Personal information
- Date of birth: 16 January 1997 (age 29)
- Place of birth: Lyon, France
- Height: 1.73 m (5 ft 8 in)
- Position: Midfielder

Team information
- Current team: Lyon-La Duchère
- Number: 28

Youth career
- 2003–2008: Charvieu-Chavagneu
- 2008–2010: Saint-Priest
- 2010–2016: Lyon

Senior career*
- Years: Team / Apps / (Gls)
- 2014–2018: Lyon II / 50 / (3)
- 2019–2020: Sloboda Tuzla / 10 / (0)
- 2020: Salaise
- 2020–2022: Saint-Priest / 32 / (1)
- 2022–2025: Thonon Evian / 43 / (3)
- 2025–: Lyon-La Duchère / 9 / (0)

= Yoann Martelat =

French football player (born 1997)

Yoann Martelat (born 16 January 1997) is a French footballer who plays for Championnat National 3 club Lyon-La Duchère.

==Career==
Martelat started his senior career with Olympique Lyonnais.
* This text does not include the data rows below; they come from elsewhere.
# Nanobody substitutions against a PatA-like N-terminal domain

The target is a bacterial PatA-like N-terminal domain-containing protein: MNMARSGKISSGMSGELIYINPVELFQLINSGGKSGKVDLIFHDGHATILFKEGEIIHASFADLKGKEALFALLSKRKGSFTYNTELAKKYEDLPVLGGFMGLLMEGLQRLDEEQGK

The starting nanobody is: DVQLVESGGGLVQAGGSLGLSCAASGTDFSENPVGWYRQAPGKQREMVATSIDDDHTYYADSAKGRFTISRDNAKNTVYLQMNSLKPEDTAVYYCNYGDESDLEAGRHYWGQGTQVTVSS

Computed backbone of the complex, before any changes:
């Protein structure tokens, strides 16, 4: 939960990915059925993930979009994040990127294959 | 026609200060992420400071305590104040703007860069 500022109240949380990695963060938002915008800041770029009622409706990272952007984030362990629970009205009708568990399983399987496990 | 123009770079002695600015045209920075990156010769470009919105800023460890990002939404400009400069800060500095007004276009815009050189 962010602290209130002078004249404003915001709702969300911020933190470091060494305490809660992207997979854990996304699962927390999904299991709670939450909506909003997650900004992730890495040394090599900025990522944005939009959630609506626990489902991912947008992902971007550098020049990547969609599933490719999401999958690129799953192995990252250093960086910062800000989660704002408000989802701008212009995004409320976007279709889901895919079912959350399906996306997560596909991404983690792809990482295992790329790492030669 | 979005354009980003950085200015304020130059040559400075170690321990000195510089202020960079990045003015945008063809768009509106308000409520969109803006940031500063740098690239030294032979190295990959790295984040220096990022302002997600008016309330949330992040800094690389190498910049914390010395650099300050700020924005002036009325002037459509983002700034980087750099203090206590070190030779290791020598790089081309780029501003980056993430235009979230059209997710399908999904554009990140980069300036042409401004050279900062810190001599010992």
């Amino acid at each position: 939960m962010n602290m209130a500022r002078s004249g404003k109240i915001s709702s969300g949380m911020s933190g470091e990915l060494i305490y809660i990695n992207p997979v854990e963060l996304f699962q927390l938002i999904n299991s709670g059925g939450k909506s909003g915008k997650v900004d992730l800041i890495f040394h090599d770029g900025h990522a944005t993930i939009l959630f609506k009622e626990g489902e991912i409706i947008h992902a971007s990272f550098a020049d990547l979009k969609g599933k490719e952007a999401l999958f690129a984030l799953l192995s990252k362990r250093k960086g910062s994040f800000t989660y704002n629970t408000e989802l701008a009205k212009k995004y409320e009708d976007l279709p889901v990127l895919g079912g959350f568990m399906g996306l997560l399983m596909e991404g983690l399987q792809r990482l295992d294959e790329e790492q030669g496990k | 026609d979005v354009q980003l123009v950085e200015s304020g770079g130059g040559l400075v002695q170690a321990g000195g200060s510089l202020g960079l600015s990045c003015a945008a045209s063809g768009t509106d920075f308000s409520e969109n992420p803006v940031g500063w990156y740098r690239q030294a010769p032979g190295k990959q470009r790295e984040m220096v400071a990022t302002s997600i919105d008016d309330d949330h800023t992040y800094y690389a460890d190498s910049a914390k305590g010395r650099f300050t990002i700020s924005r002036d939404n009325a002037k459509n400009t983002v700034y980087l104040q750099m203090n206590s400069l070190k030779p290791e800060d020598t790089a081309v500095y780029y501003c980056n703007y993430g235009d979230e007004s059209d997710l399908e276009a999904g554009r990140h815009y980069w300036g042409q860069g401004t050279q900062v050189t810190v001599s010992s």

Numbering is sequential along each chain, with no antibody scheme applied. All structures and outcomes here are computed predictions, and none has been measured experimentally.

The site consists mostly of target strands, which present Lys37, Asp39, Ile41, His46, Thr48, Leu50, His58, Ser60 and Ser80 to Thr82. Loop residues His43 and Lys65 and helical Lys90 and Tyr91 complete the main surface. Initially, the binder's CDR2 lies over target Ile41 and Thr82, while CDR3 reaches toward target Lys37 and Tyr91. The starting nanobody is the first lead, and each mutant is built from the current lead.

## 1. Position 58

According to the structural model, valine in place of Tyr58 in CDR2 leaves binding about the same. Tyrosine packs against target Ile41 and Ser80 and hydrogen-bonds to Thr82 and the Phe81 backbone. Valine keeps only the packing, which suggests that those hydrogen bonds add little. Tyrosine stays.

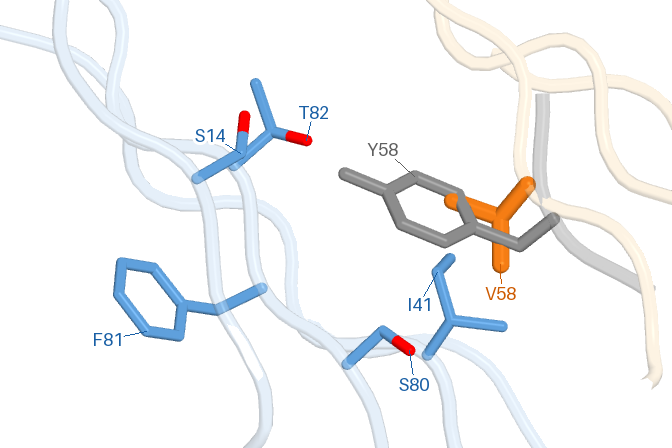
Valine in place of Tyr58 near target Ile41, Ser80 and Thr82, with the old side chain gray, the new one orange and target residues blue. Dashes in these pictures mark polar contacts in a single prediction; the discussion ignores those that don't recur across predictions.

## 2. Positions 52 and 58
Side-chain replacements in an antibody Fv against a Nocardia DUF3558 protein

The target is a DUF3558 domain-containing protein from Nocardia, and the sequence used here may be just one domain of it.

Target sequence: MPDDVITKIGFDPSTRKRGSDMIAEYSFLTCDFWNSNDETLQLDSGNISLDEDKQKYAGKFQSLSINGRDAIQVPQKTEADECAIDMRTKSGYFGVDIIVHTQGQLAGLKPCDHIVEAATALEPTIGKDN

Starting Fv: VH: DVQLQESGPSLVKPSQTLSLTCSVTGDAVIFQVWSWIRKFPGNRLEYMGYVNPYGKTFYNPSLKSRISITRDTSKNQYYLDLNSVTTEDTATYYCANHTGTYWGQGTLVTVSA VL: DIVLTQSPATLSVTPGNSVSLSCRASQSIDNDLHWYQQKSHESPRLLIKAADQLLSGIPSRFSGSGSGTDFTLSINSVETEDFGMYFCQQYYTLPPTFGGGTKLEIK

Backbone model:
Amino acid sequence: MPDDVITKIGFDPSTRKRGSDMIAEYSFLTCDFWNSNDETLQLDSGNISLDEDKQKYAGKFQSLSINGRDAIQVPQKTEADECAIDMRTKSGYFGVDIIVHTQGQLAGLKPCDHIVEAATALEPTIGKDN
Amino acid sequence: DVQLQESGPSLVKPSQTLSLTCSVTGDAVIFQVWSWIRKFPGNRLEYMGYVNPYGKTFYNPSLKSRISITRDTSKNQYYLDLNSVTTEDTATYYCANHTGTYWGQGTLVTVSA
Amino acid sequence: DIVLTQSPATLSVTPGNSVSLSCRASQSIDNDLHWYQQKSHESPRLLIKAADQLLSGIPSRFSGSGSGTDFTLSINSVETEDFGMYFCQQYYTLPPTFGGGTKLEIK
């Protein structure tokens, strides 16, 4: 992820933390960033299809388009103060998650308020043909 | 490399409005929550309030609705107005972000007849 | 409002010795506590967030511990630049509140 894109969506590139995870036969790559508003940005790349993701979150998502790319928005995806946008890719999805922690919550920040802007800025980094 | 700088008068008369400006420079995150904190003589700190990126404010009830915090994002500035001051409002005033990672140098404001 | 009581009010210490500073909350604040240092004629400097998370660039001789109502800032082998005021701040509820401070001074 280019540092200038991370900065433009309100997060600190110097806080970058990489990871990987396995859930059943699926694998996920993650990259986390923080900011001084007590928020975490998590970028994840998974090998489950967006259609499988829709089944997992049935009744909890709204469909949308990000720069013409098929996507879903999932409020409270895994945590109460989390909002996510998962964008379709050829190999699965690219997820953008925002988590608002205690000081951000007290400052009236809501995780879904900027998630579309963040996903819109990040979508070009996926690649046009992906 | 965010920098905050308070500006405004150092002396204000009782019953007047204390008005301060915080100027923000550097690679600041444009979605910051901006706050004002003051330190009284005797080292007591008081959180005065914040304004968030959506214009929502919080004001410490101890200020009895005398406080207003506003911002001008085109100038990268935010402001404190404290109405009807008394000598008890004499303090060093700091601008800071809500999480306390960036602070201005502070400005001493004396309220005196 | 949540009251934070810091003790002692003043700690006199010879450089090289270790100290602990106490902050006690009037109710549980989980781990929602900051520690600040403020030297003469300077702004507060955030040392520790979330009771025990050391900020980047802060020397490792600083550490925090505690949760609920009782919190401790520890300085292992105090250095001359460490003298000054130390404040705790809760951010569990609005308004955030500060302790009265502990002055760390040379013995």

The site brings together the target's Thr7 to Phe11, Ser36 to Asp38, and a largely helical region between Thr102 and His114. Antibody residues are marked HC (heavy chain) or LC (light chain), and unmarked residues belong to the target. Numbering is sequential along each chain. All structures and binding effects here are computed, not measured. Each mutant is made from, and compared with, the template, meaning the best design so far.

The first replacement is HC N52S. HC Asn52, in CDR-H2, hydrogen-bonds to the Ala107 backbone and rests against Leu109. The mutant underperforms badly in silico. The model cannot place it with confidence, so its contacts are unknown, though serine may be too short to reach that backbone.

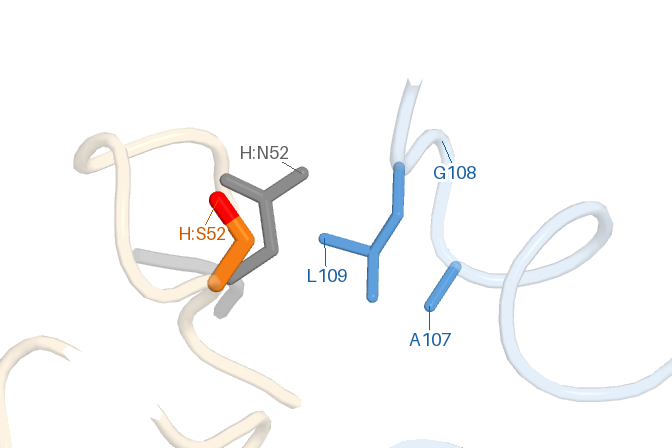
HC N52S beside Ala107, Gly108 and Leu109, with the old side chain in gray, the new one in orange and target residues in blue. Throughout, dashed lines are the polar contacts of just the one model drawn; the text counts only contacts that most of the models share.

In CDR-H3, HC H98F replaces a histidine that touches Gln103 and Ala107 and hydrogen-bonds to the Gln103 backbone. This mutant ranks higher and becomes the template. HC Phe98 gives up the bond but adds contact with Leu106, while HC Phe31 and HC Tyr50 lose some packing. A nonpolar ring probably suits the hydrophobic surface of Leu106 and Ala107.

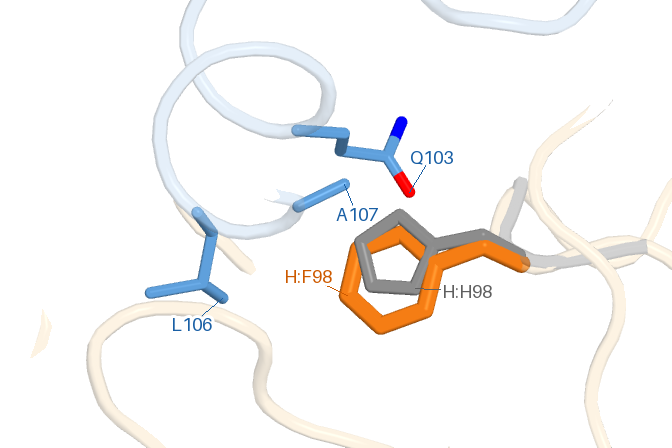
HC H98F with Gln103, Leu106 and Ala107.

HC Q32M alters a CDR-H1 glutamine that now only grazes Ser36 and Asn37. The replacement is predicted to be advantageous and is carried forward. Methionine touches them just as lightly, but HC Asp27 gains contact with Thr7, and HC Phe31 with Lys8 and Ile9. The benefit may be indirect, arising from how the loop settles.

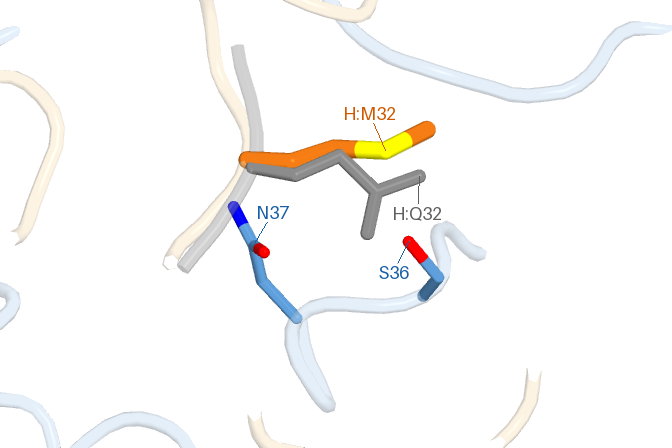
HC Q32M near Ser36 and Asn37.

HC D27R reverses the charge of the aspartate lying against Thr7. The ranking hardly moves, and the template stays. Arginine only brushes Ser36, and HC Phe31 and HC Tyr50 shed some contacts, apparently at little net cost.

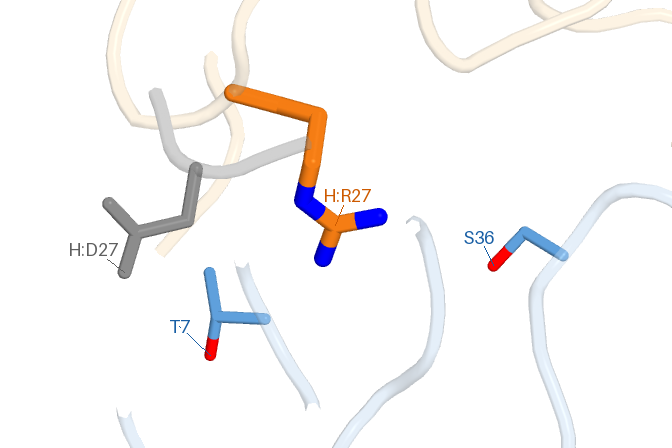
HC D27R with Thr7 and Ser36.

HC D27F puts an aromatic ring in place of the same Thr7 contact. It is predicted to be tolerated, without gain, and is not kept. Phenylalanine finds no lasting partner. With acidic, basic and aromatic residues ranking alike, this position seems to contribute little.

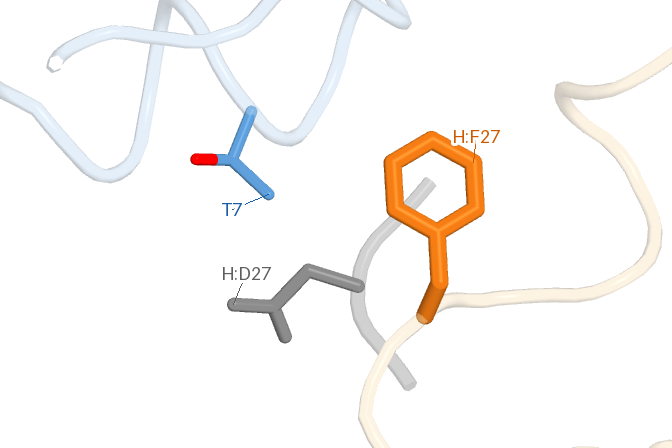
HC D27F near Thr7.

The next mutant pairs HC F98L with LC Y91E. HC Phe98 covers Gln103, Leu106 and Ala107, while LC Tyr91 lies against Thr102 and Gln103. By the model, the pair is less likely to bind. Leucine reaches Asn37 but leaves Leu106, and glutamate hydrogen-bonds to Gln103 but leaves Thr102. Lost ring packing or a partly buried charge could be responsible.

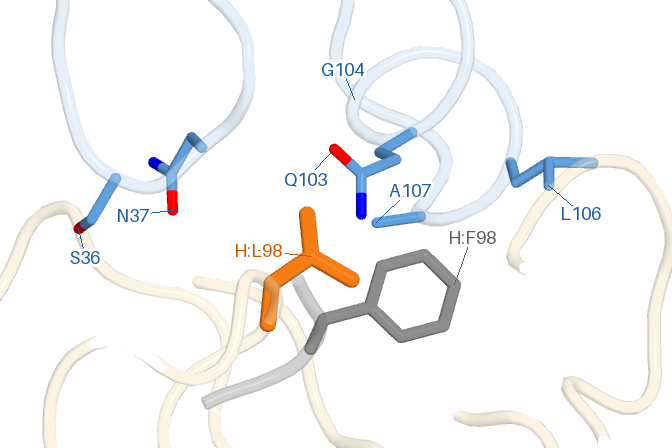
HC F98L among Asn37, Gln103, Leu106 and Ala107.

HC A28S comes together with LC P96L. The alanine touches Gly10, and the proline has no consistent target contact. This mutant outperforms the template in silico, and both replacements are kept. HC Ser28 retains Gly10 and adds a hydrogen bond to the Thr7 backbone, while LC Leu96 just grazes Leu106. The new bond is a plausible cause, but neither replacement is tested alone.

In 2019, he signed for FK Sloboda Tuzla in the Premier League of Bosnia and Herzegovina, where he made ten league appearances and scored zero goals. After that, he signed for Salaise, where he spent five months. He then signed for AS Saint-Priest in the French fourth tier where he played thirty-two league games and scored one goal in two seasons. In 2022, he signed for Thonon Evian GGFC.